Certes, quelques scènes marquent par leur violence, comme celle où un enfant se fait dévorer – un acte encore rare et audacieux dans le cinéma d’horreur – mais ces moments chocs sont trop isolés et trop mal montés pour véritablement créer une tension ou un climat oppressant. Nous touchons là au cœur du problème : la principale faiblesse de Rawhead Rex réside dans la mise en scène de George Pavlou. Avec un budget limité et un manque évident d’audace, le réalisateur échoue à créer une atmosphère qui aurait pu compenser les lacunes techniques.
Les décors naturels irlandais, pourtant si prometteurs, sont filmés de manière plate et sans imagination.
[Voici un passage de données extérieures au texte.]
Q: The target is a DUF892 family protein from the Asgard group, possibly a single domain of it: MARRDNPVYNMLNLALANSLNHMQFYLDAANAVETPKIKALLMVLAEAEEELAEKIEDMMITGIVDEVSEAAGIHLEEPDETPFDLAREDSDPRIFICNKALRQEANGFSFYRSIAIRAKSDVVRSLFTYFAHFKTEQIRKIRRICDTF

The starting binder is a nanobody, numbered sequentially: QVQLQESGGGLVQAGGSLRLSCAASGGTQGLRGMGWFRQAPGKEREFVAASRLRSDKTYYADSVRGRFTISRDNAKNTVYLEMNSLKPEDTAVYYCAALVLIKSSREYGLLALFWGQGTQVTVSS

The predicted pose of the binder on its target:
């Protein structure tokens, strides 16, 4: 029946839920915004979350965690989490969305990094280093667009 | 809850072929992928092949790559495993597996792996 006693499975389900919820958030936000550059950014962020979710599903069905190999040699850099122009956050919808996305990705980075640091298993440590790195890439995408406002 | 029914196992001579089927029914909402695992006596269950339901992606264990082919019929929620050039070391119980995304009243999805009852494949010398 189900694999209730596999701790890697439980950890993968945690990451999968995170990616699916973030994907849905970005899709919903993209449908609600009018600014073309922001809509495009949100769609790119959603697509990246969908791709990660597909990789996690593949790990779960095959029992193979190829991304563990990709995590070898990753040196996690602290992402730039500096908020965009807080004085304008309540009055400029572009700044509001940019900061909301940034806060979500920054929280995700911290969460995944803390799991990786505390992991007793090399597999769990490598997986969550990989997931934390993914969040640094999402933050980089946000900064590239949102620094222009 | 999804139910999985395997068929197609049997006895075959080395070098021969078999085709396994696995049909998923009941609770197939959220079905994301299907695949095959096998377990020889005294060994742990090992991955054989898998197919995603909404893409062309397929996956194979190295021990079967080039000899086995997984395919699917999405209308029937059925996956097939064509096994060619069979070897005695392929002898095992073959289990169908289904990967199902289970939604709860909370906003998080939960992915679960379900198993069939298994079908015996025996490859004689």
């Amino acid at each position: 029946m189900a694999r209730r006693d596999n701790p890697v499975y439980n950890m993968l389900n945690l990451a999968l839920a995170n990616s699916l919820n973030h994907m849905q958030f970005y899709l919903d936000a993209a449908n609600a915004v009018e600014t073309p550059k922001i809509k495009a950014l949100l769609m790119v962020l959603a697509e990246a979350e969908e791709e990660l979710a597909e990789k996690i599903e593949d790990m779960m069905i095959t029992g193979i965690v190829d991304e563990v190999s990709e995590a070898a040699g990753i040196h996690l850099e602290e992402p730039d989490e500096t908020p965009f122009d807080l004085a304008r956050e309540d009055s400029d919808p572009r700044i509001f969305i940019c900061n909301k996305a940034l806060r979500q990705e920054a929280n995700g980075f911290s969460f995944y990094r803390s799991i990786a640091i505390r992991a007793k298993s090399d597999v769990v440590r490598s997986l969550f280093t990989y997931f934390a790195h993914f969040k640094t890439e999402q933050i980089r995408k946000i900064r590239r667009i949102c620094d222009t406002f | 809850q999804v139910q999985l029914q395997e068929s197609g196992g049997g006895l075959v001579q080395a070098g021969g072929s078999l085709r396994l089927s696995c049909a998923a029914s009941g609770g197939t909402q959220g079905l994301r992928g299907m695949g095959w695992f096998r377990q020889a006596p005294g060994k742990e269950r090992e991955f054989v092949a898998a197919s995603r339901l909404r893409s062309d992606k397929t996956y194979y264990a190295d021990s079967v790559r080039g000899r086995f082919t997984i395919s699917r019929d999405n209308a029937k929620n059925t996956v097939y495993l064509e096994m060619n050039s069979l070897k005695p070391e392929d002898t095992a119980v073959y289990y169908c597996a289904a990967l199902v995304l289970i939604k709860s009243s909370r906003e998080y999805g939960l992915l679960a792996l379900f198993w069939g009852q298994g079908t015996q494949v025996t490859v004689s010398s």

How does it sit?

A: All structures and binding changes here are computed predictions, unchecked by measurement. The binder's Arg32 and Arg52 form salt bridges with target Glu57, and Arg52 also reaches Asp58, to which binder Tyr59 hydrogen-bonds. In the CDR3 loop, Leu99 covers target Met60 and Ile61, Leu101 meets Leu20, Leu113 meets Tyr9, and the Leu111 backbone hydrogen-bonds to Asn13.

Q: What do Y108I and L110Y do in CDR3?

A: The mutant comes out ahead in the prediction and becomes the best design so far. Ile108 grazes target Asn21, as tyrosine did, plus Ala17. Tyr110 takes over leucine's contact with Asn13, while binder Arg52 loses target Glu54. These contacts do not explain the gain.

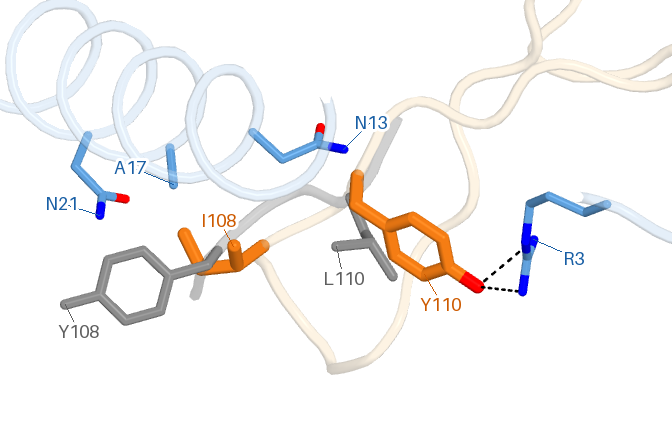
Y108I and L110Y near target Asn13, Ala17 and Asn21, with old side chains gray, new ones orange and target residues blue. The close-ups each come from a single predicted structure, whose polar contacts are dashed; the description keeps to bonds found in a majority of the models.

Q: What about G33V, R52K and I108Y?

La photographie manque de contraste, et les scènes de nuit, souvent mal éclairées, n’exploitent pas le potentiel horrifique du cadre.
Le rythme du film souffre également d’un déséquilibre flagrant. La première heure traîne un brin en longueur, alourdie par des dialogues parfois risibles et un jeu d’acteur inégal. Les personnages secondaires frisent la caricature, et même les protagonistes principaux peinent à convaincre.
Si Rawhead Rex reste une déception, il a toutefois eu un impact positif sur la carrière de Clive Barker, car dégoûté par le traitement réservé à ses récits, l’auteur décide de prendre le contrôle total de son prochain projet cinématographique. Le résultat sera Hellraiser. Ainsi, Rawhead Rex apparaît comme une étape transitoire, un échec nécessaire qui a poussé Barker à devenir son propre réalisateur.
Cela n’empêche pas le film de conserver une certaine aura nostalgique, notamment grâce à son statut culte parmi les amateurs de vidéoclubs des années 1980. En somme, Rawhead Rex est une curiosité sympathique pour les amateurs du genre et un nanar gentiment fun, mais un indéniable rendez-vous manqué pour ceux qui espéraient une œuvre digne des écrits de son créateur.
Malgré ses défauts, Rawhead Rex a bénéficié d’une restauration 4K de grande qualité et d’une sortie chez nous dans la collection Angoisse de chez Rimini Edition. Ce nouveau master offre une netteté et une profondeur inédites, tout en respectant l’aspect granuleux de la pellicule originale. Les couleurs, plus vives et mieux contrastées, permettent de redécouvrir certains détails des décors et des costumes.
Enfin, l’indispensable livret signé Marc Toullec intitulé « Sa majesté le monstre » revient en détail sur la genèse et les coulisses du film.